--- Activity ---
Across the entries below, how many lines include "polar"? Give the number and nothing else.

--- Listed entries ---
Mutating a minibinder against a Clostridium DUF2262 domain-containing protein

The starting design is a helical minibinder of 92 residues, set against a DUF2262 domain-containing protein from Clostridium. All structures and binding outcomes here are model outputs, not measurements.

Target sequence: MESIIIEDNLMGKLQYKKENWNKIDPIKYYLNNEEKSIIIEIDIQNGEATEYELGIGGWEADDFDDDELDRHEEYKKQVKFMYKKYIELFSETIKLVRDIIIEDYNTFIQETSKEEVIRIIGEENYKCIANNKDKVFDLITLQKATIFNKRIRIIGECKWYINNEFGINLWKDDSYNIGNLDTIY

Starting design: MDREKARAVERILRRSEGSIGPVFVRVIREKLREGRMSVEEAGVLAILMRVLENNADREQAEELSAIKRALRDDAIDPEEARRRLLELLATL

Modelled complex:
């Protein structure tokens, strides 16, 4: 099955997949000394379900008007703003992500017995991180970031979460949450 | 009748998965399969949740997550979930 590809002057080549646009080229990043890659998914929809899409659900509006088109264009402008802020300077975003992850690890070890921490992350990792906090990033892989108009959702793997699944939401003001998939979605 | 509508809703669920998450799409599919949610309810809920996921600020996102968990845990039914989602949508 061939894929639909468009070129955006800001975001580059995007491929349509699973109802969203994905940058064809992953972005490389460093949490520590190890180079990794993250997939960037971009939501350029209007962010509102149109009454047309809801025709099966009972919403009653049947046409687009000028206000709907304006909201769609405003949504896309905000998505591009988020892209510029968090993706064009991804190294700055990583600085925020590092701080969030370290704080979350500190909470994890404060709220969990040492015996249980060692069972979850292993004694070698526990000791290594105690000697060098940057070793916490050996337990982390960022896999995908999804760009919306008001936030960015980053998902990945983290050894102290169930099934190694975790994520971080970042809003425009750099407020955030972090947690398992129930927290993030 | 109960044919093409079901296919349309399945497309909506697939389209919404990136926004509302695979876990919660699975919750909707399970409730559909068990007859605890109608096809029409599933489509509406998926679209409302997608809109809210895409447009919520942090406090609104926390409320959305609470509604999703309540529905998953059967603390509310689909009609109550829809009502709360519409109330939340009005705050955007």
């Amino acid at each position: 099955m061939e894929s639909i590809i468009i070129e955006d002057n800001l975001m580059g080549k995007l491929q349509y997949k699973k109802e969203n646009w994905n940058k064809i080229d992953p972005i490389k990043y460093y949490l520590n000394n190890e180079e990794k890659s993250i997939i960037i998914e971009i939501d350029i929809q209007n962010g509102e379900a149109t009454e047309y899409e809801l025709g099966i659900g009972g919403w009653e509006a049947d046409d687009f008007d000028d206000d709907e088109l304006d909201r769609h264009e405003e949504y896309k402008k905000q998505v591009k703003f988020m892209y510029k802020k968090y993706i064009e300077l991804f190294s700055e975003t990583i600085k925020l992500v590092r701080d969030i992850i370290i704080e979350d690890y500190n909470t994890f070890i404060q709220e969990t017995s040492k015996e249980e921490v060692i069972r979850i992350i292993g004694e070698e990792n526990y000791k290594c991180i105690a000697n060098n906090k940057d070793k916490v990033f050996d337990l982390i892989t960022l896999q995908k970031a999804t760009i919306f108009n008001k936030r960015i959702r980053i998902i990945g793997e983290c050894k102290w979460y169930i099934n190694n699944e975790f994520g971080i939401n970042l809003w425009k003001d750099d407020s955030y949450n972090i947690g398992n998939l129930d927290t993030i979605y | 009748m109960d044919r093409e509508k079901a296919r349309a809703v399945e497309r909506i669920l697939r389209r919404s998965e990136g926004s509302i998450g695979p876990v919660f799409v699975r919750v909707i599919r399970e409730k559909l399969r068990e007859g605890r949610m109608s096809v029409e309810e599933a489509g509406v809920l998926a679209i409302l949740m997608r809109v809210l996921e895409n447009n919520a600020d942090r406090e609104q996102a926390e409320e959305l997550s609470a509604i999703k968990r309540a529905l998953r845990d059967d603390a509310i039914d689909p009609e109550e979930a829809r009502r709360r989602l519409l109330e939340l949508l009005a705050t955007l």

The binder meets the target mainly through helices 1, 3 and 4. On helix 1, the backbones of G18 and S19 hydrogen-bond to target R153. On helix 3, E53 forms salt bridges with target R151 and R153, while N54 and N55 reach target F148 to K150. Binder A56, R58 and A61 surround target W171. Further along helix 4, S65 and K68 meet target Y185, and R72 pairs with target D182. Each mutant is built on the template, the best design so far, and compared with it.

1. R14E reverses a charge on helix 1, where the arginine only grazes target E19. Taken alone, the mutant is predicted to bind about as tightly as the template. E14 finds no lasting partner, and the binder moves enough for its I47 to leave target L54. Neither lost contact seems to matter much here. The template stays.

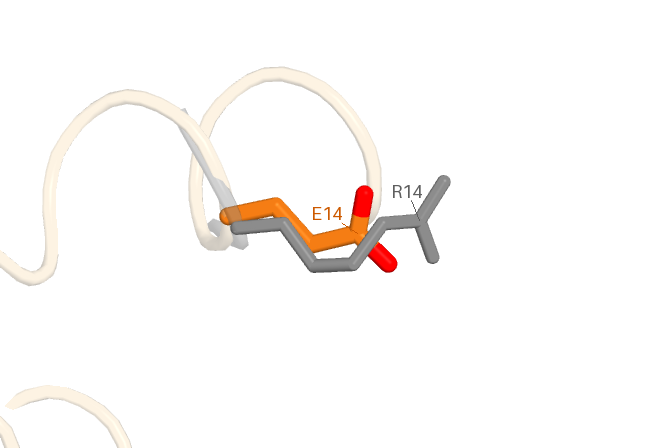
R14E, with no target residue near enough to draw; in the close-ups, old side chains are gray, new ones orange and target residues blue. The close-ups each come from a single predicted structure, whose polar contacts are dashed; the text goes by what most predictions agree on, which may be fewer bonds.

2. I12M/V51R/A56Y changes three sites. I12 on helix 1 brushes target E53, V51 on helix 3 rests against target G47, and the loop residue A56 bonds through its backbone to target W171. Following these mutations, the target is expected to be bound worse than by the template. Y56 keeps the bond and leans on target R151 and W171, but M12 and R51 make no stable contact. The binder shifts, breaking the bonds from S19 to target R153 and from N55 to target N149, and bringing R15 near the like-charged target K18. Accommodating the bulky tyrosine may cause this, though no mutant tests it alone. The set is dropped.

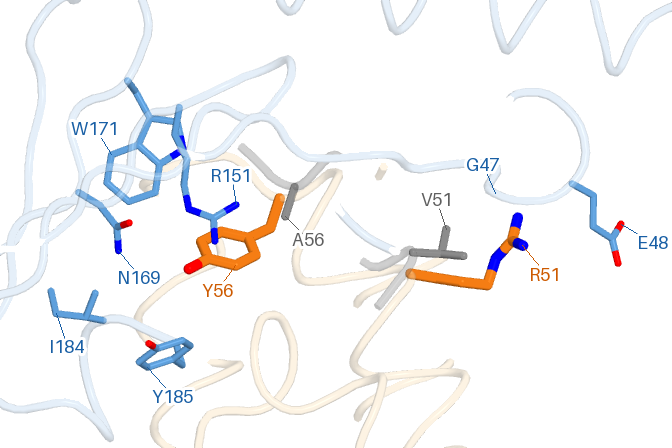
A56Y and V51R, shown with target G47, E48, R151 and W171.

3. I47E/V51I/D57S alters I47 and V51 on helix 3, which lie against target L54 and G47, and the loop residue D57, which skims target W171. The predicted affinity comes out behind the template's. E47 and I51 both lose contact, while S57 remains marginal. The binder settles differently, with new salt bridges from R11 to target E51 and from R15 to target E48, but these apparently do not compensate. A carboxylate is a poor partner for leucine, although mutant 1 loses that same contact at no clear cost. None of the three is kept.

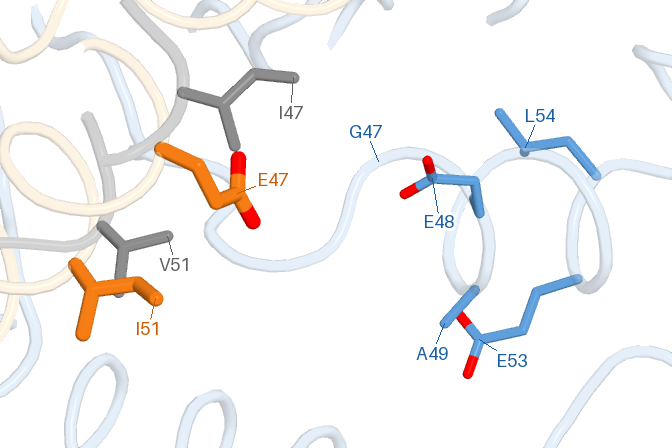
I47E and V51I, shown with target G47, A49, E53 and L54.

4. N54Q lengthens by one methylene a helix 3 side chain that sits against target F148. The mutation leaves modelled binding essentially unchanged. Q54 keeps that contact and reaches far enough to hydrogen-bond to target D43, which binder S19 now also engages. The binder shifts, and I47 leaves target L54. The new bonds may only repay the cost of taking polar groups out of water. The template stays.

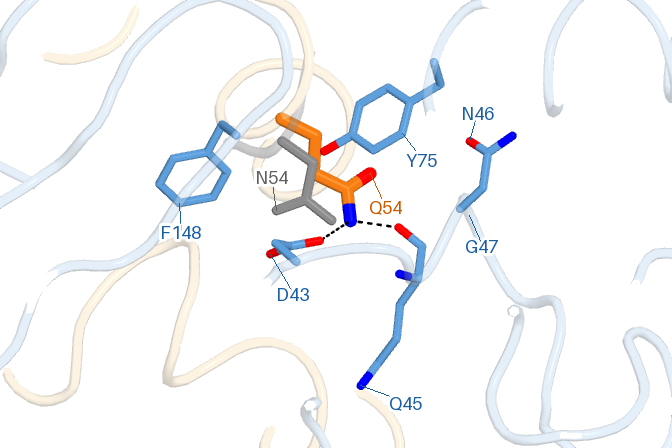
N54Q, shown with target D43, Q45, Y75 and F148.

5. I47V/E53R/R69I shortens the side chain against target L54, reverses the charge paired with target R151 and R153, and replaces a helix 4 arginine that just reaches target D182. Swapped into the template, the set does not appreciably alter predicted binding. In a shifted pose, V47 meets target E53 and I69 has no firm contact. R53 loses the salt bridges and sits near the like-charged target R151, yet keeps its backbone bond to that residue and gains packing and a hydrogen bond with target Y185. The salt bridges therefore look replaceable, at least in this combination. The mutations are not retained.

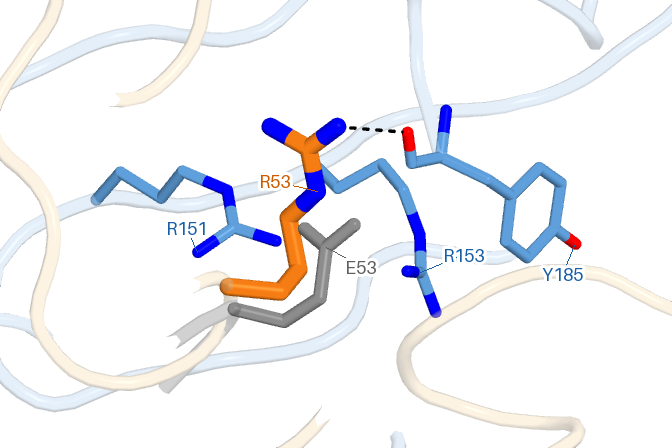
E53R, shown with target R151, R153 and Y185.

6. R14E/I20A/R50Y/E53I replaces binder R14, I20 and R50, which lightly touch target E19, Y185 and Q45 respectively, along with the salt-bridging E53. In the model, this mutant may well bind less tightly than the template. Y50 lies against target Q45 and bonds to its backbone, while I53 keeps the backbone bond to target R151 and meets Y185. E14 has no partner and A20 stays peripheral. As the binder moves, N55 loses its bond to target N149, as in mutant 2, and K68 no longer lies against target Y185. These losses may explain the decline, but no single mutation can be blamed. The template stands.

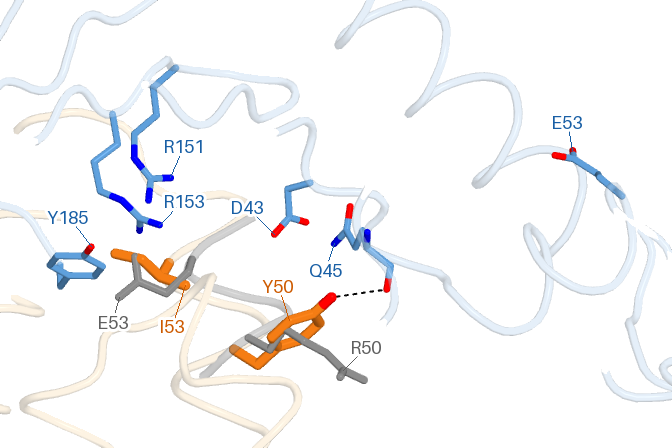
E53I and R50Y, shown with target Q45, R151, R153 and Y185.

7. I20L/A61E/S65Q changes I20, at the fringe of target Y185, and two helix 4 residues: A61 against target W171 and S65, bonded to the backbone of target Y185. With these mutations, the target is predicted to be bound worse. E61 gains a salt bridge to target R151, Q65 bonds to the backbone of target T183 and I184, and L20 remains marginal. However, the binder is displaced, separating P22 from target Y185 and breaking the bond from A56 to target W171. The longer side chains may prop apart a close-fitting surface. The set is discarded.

--- Exercise output ---
2